Wavelet estimation for operator fractional Brownian motion

TL;DR

This paper introduces a wavelet-based method to estimate the Hurst matrix of operator fractional Brownian motion, overcoming challenges of entry-wise analysis by focusing on eigenstructure evolution, with proven consistency and normality.

Contribution

It develops a novel wavelet analysis approach for OFBM, providing consistent, asymptotically normal estimators of the Hurst eigenvalues and eigenstructure.

Findings

Estimators are consistent and asymptotically normal.

Simulation shows good finite-sample performance.

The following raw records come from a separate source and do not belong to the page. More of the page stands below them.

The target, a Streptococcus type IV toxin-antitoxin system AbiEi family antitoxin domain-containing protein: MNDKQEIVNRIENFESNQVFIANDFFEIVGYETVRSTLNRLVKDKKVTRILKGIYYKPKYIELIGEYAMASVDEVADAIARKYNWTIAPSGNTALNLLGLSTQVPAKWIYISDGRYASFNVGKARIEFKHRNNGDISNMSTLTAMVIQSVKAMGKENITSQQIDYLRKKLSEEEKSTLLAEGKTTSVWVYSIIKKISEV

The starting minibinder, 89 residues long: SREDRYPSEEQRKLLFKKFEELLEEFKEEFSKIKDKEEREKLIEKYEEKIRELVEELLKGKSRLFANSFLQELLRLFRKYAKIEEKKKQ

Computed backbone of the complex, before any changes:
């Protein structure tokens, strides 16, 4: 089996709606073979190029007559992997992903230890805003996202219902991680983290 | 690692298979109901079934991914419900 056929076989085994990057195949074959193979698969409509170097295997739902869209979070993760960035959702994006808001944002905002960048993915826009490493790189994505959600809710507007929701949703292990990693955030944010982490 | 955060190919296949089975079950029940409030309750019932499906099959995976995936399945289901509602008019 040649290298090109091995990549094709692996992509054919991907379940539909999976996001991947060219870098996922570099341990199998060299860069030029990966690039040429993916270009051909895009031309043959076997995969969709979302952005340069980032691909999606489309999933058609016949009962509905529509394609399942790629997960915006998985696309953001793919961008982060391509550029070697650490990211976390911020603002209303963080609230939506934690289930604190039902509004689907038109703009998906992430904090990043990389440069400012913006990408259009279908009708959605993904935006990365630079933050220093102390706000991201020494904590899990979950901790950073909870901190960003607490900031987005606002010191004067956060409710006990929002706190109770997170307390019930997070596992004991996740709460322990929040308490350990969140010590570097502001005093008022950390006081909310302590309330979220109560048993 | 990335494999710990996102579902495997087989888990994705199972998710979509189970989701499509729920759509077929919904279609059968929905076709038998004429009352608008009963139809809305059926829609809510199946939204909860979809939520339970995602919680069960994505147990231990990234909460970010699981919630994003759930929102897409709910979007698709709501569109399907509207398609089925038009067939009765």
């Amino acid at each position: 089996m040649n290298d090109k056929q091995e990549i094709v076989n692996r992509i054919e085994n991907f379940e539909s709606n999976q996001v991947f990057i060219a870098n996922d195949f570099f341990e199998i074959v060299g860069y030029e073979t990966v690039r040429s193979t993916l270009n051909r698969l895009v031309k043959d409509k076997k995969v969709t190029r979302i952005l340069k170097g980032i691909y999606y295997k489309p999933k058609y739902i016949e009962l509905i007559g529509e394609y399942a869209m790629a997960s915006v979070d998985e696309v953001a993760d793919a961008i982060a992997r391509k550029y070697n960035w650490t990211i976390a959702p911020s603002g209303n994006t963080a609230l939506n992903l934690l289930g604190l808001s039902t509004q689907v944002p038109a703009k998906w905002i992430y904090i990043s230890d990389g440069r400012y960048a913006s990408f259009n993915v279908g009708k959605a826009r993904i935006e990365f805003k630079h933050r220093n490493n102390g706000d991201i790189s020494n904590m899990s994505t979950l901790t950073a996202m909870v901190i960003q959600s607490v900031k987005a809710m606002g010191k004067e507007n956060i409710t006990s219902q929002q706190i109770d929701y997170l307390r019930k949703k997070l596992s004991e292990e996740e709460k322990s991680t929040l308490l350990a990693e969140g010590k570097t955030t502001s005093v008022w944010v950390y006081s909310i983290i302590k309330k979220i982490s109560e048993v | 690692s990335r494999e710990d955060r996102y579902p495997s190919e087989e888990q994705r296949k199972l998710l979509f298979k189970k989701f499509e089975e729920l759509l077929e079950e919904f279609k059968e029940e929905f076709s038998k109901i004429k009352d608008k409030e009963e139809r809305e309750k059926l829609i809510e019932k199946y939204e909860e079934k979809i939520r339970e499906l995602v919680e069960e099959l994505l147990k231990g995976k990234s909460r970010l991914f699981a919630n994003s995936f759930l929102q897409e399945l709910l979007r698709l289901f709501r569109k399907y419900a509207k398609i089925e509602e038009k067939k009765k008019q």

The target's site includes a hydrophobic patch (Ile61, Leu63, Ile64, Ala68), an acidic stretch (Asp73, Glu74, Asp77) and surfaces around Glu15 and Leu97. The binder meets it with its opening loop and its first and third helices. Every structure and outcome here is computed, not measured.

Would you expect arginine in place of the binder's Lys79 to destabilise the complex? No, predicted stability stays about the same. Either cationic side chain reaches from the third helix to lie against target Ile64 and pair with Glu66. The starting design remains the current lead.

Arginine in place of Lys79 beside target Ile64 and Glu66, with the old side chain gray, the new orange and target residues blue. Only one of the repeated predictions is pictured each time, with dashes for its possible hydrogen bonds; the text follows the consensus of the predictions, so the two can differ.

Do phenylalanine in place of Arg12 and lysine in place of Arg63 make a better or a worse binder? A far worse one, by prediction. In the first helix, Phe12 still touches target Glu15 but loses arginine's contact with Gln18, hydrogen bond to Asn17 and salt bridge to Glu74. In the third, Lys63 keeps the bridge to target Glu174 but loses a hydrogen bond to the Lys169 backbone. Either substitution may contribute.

Eigenstructure-based analysis improves estimation accuracy.

Abstract

Operator fractional Brownian motion (OFBM) is the natural vector-valued extension of the univariate fractional Brownian motion. Instead of a scalar parameter, the law of an OFBM scales according to a Hurst matrix that affects every component of the process. In this paper, we develop the wavelet analysis of OFBM, as well as a new estimator for the Hurst matrix of bivariate OFBM. For OFBM, the univariate-inspired approach of analyzing the entry-wise behavior of the wavelet spectrum as a function of the (wavelet) scales is fraught with difficulties stemming from mixtures of power laws. The proposed approach consists of considering the evolution along scales of the eigenstructure of the wavelet spectrum. This is shown to yield consistent and asymptotically normal estimators of the Hurst eigenvalues, and also of the coordinate system itself under assumptions. A simulation study is included to demonstrate the good performance of the estimators under finite sample sizes.